Making Small Language Models Better Multi-task Learners with Mixture-of-Task-Adapters
This work addresses the problem of computational efficiency for deploying language models in domain-specific applications, though it is incremental as it builds on existing adapter-based methods.
The paper tackles the high computational cost of large language models by introducing ALTER, a system that uses Mixture-of-Task-Adapters on small language models (<1B parameters) to handle multiple NLP tasks simultaneously, achieving good performance in experiments.
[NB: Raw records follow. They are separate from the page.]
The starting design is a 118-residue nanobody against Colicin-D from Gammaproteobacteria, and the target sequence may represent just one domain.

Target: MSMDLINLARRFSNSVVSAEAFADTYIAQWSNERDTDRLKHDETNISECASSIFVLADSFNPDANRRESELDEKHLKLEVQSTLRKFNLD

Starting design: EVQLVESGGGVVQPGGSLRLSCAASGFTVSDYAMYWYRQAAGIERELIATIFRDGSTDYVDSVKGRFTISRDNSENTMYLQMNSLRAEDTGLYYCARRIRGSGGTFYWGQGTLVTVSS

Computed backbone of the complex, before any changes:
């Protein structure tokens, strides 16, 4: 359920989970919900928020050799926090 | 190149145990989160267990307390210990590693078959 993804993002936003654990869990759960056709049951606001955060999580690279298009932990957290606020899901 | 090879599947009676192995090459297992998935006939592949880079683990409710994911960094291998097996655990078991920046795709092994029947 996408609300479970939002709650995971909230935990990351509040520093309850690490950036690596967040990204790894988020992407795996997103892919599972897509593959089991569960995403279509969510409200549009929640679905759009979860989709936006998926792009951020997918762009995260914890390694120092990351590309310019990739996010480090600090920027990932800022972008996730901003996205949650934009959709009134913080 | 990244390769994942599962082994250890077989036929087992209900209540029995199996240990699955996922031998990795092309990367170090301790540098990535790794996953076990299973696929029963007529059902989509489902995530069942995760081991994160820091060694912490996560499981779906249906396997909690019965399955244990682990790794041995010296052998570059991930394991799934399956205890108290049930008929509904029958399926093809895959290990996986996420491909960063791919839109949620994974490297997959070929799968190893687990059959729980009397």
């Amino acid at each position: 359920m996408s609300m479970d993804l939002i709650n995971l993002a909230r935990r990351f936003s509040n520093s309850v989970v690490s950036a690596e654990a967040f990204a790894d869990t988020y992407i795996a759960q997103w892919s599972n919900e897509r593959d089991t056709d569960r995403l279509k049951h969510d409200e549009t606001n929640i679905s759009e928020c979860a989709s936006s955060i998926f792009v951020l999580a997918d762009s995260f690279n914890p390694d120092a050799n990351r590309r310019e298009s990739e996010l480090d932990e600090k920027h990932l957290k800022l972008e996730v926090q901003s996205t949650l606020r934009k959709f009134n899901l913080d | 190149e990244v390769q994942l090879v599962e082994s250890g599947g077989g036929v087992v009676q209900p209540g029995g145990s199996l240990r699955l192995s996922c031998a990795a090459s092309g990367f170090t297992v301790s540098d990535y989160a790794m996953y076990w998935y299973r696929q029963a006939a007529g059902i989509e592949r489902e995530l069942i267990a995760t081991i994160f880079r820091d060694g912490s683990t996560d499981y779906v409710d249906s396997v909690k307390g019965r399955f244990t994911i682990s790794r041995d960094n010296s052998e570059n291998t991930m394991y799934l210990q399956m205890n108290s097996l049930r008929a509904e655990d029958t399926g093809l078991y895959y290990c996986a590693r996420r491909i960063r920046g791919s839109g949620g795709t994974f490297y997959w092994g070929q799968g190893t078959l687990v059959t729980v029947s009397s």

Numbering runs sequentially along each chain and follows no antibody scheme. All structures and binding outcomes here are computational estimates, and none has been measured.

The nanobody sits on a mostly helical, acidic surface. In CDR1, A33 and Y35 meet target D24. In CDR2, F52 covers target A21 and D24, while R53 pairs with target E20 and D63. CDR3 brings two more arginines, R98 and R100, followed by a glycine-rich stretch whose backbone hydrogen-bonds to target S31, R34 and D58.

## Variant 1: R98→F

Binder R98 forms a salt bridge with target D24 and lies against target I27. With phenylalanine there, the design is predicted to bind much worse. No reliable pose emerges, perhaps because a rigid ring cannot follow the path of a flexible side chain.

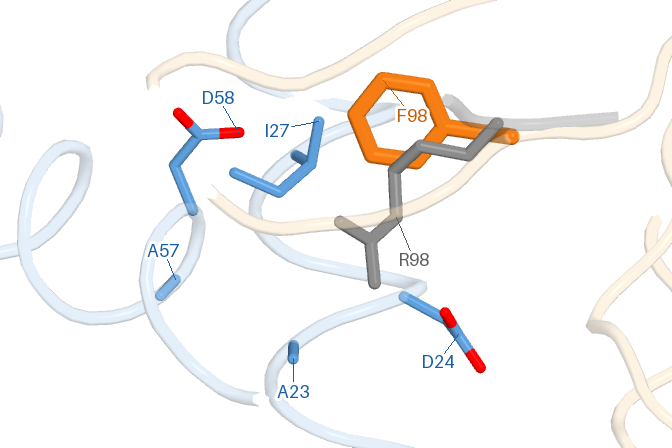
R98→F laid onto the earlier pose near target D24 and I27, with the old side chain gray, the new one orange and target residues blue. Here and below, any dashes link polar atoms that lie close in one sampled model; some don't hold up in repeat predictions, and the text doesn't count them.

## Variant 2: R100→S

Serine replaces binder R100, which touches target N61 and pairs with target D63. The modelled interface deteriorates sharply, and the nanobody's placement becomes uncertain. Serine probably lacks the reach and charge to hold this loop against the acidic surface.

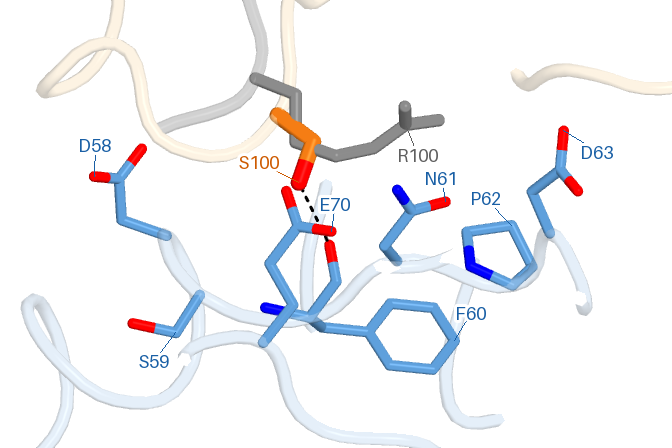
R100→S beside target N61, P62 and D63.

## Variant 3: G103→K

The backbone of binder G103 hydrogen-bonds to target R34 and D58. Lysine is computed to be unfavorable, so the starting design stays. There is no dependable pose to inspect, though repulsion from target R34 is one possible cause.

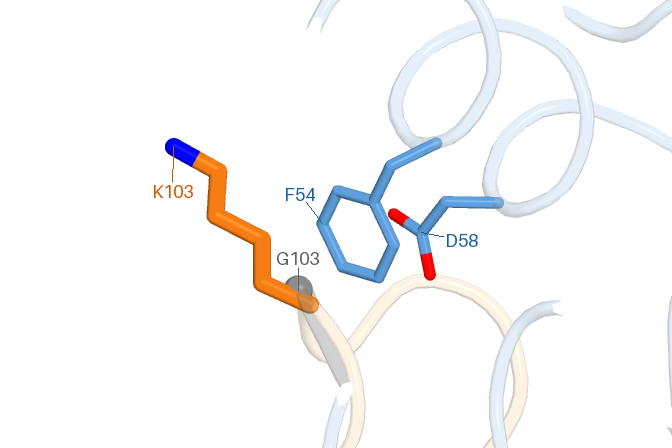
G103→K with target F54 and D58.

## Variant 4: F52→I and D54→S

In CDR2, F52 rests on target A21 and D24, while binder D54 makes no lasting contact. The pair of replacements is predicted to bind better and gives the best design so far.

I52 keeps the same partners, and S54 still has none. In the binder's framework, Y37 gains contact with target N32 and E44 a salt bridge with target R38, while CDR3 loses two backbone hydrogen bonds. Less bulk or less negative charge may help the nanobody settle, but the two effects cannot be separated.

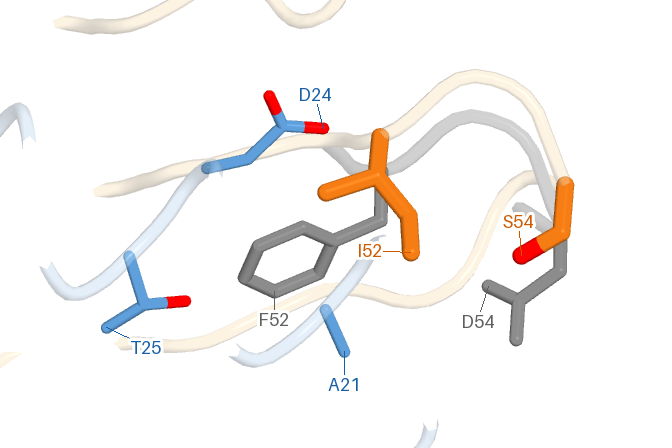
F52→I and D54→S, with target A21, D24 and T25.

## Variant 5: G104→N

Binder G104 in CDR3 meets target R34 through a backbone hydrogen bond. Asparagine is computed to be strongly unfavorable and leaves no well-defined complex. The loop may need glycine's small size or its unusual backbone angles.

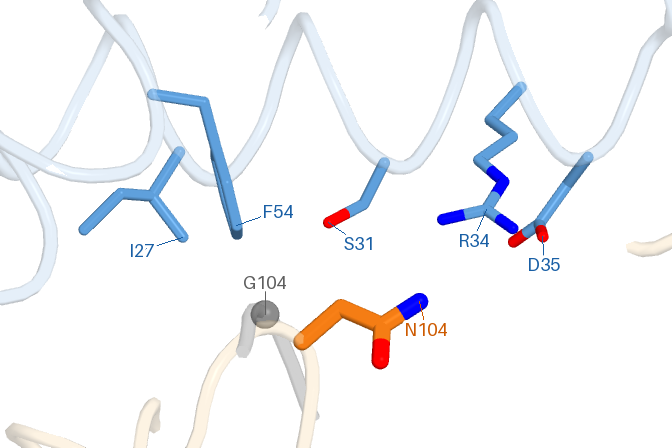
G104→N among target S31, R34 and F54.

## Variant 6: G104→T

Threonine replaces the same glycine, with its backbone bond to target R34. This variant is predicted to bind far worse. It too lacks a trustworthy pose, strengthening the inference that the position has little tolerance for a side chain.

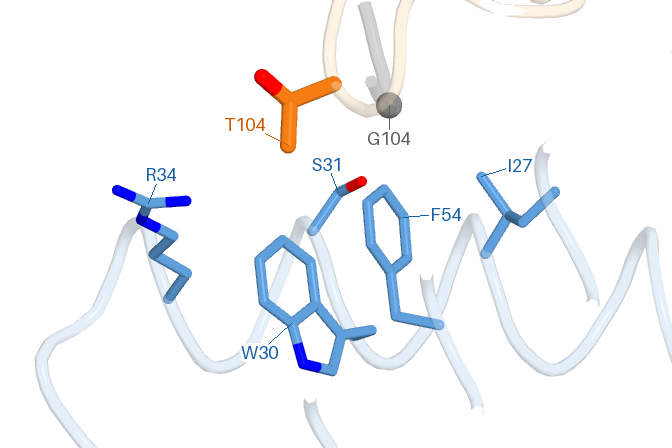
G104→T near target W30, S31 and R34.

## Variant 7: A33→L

Recently, Large Language Models (LLMs) have achieved amazing zero-shot learning performance over a variety of Natural Language Processing (NLP) tasks, especially for text generative tasks. Yet, the large size of LLMs often leads to the high computational cost of model training and online deployment. In our work, we present ALTER, a system that effectively builds the multi-tAsk Learners with mixTure-of-task-adaptERs upon small language models (with <1B parameters) to address multiple NLP tasks simultaneously, capturing the commonalities and differences between tasks, in order to support domain-specific applications. Specifically, in ALTER, we propose the Mixture-of-Task-Adapters (MTA) module as an extension to the transformer architecture for the underlying model to capture the intra-task and inter-task knowledge. A two-stage training method is further proposed to optimize the collaboration between adapters at a small computational cost. Experimental results over a mixture of NLP tasks show that our proposed MTA architecture and the two-stage training method achieve good performance. Based on ALTER, we have also produced MTA-equipped language models for various domains.